India is on the Brink of Unmatched Growth; What’s Holding It Back?
India is an economy whose time has long come. People were yearning for change and emerged with great hope from the shackles of a lethargic and indecisive government. Although progress has been made in the right direction, there are things that are holding us back. But first let’s look at the progress we’ve made recently.
Much to Cheer About
India is gearing up to emerge as the world’s fastest growing economy. According to projections published by the United Nations, the Indian economy is expected to grow at 7.2% in 2018 and 7.4% in 2019. While these growth projections are below the current government’s expectations of 8%, they still mean that India’s GDP growth would be higher than that of China, forecast at 6.5%.
India would have already grabbed the ‘fastest growing economy’ status from China this year, but for the demonetization move, which made our predominantly cash-based economy stutter. And, before we could fully understand the implications of the note ban, we had to contend with the rolling out of GST. These initiatives resulted in India’s GDP growth decelerating to a meagre 5.7%, the lowest growth recorded in 13 quarters.
India’s economy exhibited resilience, and recovered to some extent in the next quarter, with GDP growth accelerating to 6.3%. We’re probably going to end the year with 6.7% growth. That’s something to cheer about.
Bank of America Merrill Lynch has projected India’s GDP growth at 6.5% for 2017-2018, at 7.2% in 2018-2019 and at 7.6% in 2019-2020.
Moody’s is more optimistic than the UN about the Indian economy’s prospects. The US-based credit rating agency indicated that it expects India’s GDP growth to accelerate to ~8% over the next three to four years, projecting economic growth at 7.5% for 2017-2018 and at 7.7% in 2018-2019.
Earlier in November, Moody’s upgraded India’s credit rating to Baa2 from Baa3, noting that continued progress on economic and institutional reforms will boost the country’s growth potential over time.
Morgan Stanley has also released its forecasts for India, with GDP growth projected at 6.4% for 2017, 7.5% for 2018 and 7.7% for 2019. The global financial services firm commented that corporate returns were improving, and that the financial system was strengthening and should meet credit demand.
So, What’s Holding Us Back?
We cannot have enormous amounts of non-performing assets on the balance sheets of various banks and still dream of growing rapidly.

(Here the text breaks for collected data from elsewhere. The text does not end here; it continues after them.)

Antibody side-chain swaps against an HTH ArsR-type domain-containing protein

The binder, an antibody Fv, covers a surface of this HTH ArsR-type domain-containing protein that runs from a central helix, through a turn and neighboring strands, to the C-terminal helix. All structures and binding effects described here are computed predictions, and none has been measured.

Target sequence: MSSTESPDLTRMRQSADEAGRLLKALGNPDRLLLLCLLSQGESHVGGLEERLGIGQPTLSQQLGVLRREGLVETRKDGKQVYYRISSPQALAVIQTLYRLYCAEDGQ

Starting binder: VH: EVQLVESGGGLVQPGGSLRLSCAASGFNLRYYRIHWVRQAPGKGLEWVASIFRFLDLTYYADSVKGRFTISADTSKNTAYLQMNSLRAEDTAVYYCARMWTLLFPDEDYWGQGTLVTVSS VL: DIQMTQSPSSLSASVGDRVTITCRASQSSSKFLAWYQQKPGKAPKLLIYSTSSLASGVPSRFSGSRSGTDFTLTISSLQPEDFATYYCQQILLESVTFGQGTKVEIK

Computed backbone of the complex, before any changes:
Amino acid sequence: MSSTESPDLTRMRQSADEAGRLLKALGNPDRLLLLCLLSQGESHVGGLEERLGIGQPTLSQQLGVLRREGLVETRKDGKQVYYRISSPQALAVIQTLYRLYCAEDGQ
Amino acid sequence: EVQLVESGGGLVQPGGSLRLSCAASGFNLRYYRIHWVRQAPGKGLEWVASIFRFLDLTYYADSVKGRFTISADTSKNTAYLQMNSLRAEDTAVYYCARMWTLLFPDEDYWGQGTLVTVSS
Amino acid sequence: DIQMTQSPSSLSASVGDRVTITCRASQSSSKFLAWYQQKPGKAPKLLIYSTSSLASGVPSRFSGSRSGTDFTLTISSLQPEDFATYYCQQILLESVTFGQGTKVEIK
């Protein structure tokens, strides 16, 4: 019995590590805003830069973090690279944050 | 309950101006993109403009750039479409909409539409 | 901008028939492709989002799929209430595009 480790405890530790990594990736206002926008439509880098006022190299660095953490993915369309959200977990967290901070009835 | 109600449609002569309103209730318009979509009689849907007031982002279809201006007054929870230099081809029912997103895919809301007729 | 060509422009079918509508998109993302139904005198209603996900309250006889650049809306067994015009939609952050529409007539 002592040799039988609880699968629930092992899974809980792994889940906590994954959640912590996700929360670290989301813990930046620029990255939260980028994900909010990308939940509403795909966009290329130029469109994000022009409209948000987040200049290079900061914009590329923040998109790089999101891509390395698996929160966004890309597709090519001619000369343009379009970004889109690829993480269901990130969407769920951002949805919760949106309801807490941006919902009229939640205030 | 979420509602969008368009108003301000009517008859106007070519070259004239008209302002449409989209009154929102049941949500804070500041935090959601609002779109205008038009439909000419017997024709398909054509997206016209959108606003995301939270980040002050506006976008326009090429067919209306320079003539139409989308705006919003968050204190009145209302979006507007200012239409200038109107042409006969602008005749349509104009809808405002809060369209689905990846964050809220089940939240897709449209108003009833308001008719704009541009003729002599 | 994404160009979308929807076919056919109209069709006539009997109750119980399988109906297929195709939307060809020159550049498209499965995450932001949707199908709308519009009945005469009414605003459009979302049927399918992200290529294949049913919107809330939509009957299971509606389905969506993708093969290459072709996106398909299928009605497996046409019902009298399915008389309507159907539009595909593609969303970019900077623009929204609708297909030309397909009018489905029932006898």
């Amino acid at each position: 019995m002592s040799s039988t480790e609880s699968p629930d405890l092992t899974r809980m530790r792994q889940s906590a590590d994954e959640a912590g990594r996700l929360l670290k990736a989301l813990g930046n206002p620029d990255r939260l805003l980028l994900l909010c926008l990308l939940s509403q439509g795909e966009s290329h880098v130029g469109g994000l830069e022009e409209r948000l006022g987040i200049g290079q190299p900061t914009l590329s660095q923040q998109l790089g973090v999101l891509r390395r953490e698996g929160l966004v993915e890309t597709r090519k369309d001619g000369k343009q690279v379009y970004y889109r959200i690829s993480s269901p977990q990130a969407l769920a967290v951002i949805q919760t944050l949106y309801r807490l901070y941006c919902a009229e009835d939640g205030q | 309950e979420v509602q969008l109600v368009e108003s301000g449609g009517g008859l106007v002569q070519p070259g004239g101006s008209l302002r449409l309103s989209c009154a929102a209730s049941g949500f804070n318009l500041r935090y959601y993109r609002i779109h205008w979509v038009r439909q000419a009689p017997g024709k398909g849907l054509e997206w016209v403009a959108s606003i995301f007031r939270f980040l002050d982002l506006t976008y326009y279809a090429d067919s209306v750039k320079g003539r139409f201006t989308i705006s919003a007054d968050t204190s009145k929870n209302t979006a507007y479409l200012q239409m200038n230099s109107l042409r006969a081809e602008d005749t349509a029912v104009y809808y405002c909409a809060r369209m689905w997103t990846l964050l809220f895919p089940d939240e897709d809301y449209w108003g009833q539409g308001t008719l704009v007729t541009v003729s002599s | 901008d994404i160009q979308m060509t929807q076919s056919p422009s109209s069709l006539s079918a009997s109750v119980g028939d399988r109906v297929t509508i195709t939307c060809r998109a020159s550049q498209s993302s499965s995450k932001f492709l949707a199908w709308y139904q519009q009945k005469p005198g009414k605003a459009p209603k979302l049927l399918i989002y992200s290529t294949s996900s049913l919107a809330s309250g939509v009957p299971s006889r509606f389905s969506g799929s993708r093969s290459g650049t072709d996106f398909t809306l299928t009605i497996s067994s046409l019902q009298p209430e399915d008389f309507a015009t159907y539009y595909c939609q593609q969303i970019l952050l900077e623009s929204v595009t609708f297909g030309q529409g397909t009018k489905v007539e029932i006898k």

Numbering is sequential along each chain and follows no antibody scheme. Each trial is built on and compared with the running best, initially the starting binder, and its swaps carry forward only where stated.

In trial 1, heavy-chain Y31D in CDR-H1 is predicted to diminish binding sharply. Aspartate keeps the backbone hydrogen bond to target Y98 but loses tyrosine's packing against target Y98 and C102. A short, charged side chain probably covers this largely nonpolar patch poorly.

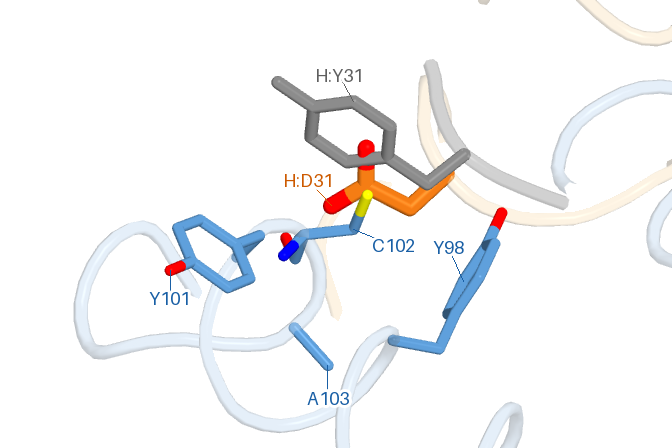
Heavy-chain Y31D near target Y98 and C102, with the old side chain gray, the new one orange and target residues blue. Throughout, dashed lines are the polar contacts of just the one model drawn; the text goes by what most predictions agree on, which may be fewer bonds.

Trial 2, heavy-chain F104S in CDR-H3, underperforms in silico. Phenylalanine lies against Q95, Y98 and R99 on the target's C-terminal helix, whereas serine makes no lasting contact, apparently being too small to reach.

These will make it tougher to generate credit for businesses, which is a prerequisite for strong growth.
Growth can be driven by consumption, but only for a short span. Growth has to be driven by flourishing businesses.
The structural reforms being undertaking would prove to be positive over time, but access to credit needs to become a focus, as private investment is key for India’s growth.
Did you know that India’s fixed capital formation as a share of GDP has declined from 40% in 2010 to 30% in 2017? This decline has been felt nationwide, and is not restricted to a particular region. It is a major cause for concern. Focus needs to be on ensuring businesses have easy access to credit and that the cost of borrowing remains low.
These reforms plus moving India to top 10 from top 100 in ease of doing business are needed to make India grow at a pace which can create employment and fulfill Modi’s vision of Make in India.